**Instructions for the task:**
Going from the top of the data below, give again each line through the one containing "Here is the", both ends kept.
▬▬▬▬▬▬▬▬▬▬
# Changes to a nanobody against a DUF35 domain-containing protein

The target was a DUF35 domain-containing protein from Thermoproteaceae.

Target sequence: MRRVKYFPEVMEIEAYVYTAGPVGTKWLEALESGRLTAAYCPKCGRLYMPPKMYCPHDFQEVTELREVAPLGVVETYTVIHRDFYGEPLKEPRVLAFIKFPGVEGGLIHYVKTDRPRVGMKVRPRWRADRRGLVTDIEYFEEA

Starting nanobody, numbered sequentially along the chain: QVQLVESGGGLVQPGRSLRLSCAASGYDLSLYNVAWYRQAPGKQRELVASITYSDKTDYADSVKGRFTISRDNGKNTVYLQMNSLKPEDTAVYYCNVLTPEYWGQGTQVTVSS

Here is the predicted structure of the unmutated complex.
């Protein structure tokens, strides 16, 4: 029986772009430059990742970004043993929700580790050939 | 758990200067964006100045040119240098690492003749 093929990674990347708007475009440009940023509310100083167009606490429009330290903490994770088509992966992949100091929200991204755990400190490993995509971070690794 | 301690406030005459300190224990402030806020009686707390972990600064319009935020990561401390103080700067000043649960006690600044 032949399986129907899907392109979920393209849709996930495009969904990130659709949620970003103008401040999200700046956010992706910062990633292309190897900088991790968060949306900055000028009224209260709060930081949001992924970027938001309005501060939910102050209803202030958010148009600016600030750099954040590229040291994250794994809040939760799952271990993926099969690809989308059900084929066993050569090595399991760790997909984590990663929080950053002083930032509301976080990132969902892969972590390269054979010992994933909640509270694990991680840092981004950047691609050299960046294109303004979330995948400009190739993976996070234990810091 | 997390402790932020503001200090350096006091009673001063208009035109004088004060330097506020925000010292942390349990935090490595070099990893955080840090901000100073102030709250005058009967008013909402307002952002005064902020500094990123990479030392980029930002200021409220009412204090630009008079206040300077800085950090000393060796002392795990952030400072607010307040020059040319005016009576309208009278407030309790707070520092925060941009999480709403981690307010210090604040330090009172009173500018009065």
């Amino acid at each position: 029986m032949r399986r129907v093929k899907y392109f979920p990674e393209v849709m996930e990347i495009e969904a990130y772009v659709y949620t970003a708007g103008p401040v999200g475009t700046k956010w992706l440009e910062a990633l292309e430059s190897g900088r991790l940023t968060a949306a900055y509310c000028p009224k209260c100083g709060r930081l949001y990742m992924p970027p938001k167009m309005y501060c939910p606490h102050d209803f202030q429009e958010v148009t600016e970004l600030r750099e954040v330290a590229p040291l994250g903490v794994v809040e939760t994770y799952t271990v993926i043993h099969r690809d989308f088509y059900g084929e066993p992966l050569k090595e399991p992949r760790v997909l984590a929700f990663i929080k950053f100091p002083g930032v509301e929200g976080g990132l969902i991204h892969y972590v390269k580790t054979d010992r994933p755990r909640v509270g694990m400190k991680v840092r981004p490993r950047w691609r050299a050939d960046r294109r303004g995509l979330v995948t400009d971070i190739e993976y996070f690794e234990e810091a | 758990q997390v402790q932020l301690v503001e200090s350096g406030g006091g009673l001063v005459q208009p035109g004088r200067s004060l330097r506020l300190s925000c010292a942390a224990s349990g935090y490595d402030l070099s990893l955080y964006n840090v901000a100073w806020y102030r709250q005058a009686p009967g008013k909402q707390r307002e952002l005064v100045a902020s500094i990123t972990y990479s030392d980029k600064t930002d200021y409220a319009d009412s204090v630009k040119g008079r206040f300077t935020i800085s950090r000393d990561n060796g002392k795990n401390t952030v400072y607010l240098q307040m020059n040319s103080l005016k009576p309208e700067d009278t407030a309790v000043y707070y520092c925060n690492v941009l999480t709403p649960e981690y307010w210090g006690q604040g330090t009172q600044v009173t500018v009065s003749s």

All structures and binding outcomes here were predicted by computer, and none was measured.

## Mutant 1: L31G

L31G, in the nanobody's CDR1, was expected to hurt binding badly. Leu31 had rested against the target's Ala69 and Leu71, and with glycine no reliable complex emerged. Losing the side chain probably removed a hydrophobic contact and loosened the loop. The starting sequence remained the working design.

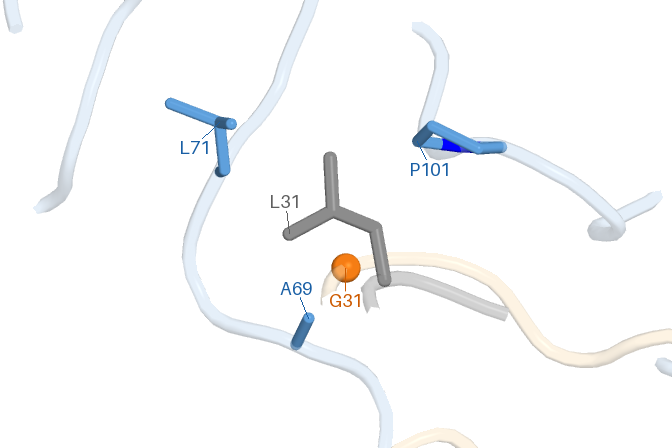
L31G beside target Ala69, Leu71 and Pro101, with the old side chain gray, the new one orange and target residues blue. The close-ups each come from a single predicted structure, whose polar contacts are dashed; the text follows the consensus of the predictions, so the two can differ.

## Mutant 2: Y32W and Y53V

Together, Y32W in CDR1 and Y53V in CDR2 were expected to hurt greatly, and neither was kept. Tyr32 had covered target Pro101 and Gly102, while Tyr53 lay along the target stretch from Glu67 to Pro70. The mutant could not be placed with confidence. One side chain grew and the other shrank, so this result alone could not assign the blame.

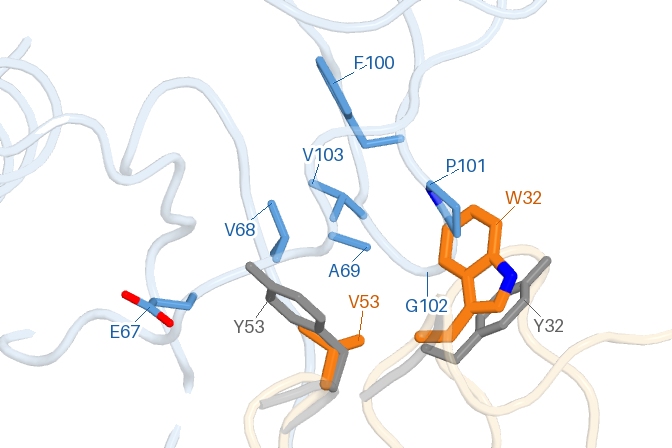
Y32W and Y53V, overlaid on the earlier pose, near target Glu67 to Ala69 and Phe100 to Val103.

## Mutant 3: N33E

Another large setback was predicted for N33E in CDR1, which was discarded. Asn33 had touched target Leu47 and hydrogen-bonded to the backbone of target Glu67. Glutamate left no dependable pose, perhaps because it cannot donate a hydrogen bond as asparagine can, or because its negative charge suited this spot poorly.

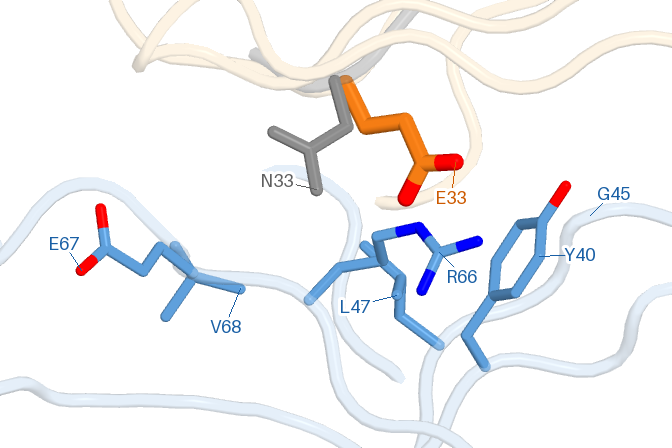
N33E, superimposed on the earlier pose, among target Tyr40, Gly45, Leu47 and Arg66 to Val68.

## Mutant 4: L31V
▬▬▬▬▬▬▬▬▬▬
**Written reply:**
# Changes to a nanobody against a DUF35 domain-containing protein

The target was a DUF35 domain-containing protein from Thermoproteaceae.

Target sequence: MRRVKYFPEVMEIEAYVYTAGPVGTKWLEALESGRLTAAYCPKCGRLYMPPKMYCPHDFQEVTELREVAPLGVVETYTVIHRDFYGEPLKEPRVLAFIKFPGVEGGLIHYVKTDRPRVGMKVRPRWRADRRGLVTDIEYFEEA

Starting nanobody, numbered sequentially along the chain: QVQLVESGGGLVQPGRSLRLSCAASGYDLSLYNVAWYRQAPGKQRELVASITYSDKTDYADSVKGRFTISRDNGKNTVYLQMNSLKPEDTAVYYCNVLTPEYWGQGTQVTVSS

Here is the predicted structure of the unmutated complex.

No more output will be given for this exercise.